The researchers plan to screen more than 2000 families over the next three years. Most genetic studies of autism have been of families who have multiple autistic children; scientist Jonathan Sebat notes that “‘sporadic autism is genetically distinct from the type that runs in families’” and therefore is to be treated differently.
The results strengthen the scientific basis for using microarray technology for diagnostic testing. Methods for detecting spontaneous mutations will provide important information for children with autism and their parents. This information could help to determine the risk of having a second child with autism, and the knowledge of which genes are involved may lead to the development of new therapies.
My understanding of this study on gene mutations in autistic children is that my son Charlie would qualify as a case of “sporadic.” He is our only child with autism, and also our only child. I am wondering if relatives on the autism spectrum who are not part of one’s immediate family might also be considered: Does having an autistic cousin, for instance, mean that one’s autism is still completely sporadic? What if families were screened in which there was one autistic child and an autistic parent (see Autism Diva on the BAP or broader autism phenotype, “the condition of having just a touch’ of autism that is frequently found in the parents and other close relatives of autistic kids”). Again, Charlie is our only child; we chose only to have Charlie, so the possibility remains that Charlie could have had an autistic sibling.
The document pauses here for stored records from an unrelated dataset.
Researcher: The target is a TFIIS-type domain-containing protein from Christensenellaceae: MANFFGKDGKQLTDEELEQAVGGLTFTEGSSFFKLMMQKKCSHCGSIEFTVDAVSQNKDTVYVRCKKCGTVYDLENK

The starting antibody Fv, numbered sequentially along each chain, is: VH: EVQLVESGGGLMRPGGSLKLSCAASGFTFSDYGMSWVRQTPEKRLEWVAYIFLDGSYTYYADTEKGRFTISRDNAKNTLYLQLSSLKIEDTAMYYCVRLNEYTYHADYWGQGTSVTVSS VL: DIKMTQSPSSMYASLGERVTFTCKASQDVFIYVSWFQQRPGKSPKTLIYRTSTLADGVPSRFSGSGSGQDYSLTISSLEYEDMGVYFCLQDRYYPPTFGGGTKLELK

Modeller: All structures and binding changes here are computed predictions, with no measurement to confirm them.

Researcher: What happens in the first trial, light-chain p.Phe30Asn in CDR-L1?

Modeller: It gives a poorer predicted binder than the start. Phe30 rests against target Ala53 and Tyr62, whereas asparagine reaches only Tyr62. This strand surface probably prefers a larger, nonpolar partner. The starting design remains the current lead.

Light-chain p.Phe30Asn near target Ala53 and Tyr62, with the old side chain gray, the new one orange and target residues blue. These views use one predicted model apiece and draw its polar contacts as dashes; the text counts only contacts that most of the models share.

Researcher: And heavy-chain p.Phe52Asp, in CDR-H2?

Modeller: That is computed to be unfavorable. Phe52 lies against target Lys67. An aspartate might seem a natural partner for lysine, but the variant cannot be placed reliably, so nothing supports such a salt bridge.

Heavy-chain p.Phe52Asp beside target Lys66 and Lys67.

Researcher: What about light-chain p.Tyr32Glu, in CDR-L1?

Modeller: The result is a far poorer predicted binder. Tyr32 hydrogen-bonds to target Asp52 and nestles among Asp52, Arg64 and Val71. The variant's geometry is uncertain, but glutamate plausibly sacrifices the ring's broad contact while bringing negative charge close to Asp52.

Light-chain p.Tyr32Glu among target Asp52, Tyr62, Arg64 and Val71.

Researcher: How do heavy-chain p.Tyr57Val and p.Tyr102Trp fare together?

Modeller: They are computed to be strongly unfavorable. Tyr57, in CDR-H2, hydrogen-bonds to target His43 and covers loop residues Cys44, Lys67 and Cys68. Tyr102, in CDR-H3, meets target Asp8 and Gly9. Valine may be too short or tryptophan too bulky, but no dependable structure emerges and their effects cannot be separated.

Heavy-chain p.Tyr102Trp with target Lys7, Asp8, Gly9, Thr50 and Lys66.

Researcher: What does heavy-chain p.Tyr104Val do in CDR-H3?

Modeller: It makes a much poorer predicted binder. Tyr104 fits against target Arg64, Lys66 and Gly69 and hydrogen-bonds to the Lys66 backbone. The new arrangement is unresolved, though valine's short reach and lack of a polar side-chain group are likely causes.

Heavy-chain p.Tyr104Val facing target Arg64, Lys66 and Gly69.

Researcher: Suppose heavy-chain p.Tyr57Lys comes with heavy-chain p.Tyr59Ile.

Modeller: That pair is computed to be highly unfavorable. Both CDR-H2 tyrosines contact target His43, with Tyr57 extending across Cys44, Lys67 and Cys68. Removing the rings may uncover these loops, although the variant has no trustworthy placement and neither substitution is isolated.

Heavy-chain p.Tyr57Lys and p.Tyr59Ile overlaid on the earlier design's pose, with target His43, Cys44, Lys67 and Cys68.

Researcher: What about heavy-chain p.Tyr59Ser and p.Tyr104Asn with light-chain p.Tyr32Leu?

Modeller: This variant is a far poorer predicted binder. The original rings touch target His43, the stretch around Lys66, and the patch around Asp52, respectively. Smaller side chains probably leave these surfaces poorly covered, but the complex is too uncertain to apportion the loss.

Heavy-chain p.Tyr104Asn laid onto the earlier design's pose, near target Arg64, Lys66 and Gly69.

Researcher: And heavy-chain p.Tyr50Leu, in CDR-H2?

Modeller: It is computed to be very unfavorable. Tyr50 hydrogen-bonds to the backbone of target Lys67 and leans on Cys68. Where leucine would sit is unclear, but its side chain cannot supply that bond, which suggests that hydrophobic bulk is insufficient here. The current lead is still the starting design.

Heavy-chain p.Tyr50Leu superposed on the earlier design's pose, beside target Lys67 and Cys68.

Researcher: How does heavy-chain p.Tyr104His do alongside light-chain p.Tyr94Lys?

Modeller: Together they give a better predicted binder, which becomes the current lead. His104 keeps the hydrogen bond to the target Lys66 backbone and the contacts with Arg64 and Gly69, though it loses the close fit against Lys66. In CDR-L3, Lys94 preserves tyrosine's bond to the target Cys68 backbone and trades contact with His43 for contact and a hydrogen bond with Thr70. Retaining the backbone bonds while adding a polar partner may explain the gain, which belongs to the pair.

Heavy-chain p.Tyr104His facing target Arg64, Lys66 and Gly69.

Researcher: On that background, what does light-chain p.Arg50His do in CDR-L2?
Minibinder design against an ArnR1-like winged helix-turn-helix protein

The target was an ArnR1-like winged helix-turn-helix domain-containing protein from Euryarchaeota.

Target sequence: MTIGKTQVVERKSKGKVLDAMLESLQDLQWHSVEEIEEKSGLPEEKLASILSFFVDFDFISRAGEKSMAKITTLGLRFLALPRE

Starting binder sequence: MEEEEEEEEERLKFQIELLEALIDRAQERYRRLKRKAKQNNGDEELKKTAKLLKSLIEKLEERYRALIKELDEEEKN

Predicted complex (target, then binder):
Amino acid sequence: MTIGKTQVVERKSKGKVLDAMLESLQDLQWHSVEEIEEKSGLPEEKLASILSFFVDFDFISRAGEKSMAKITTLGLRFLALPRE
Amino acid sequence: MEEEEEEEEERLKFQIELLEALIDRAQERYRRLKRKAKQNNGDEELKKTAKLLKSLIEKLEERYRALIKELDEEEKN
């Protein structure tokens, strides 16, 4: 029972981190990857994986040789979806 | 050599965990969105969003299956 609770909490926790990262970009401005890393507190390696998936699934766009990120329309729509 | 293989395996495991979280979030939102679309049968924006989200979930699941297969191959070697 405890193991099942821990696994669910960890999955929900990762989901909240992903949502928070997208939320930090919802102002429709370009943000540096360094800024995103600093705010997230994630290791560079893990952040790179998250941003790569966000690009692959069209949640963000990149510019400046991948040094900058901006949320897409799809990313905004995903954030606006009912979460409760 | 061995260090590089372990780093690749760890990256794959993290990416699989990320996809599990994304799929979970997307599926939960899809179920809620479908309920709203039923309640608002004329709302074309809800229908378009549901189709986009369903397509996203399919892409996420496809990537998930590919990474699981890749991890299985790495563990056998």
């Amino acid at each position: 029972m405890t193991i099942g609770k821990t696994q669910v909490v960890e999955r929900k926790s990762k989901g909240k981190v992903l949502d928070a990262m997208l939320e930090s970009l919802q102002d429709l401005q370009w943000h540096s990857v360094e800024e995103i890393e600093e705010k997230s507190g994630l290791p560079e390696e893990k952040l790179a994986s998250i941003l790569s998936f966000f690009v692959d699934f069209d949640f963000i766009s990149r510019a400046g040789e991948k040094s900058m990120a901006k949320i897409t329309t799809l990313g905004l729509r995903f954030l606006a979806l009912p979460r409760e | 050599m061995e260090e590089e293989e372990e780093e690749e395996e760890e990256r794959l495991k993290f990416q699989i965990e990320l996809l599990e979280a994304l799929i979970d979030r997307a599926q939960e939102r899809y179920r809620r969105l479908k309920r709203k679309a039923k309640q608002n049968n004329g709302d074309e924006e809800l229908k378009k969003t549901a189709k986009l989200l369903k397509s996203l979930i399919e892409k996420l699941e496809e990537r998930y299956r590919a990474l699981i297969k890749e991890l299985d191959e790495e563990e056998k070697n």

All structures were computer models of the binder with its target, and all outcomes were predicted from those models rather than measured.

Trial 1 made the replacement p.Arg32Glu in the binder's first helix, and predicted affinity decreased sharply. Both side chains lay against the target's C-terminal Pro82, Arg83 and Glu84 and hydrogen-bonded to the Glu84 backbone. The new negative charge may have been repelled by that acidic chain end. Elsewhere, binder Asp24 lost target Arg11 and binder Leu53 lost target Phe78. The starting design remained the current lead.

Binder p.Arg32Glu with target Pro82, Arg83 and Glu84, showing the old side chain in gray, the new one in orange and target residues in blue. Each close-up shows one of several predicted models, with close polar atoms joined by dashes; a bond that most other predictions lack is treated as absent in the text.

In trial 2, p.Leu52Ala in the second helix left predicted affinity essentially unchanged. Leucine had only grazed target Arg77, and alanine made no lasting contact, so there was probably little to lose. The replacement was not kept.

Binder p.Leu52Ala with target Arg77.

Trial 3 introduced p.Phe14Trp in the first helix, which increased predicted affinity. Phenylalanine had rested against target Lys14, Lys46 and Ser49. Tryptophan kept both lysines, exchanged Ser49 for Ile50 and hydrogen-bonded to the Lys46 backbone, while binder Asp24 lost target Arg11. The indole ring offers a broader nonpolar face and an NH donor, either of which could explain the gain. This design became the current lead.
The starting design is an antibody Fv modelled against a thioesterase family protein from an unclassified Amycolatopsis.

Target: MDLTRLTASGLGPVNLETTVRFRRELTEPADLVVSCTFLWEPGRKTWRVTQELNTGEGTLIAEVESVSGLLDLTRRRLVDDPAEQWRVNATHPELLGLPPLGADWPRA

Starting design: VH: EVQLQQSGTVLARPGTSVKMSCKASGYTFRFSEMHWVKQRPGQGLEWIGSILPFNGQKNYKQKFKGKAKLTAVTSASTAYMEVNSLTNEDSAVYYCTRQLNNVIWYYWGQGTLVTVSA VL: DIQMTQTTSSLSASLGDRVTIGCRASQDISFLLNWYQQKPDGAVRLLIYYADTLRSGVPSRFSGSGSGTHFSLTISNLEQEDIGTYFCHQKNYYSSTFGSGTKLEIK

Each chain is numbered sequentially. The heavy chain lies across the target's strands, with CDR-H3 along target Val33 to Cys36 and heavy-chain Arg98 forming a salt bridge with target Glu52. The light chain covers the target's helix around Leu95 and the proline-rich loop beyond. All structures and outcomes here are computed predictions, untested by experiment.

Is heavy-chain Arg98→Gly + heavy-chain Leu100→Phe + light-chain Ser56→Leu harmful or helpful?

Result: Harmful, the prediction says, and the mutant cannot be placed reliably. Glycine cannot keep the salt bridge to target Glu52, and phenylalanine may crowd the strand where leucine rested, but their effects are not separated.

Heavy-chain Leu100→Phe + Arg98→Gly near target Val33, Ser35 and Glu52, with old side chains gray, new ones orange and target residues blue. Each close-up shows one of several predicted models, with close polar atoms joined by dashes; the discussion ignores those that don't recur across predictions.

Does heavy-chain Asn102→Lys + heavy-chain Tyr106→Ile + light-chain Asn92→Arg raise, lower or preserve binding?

The researchers note that their work may influence diagnostic testing and also treatments for autism. This research was primarily funded by the Simons Foundation, whose 2007 Autism Research Initiative notes that its mission is to “understand the causes of autism and thereby improve the diagnosis, treatment, and prevention of this and related developmental disorders.” And thinking it over tonight—as I am preparing a presentation on teaching autistic college students and Charlie ran excitedly through the house when his teacher came for a visit, cried and cried when I asked him to wait till the garbage can was full before taking it out, and asked for “Sesame Street book” after spotting the program for a musical show he saw last year tucked behind a shelf—reflecting on all this, I really cannot imagine a world without Charlie, without Charlie as he is today.
However Charlie came to be—whatever mutations, deletions, variations of genes brought him into being—it is a good thing that they did.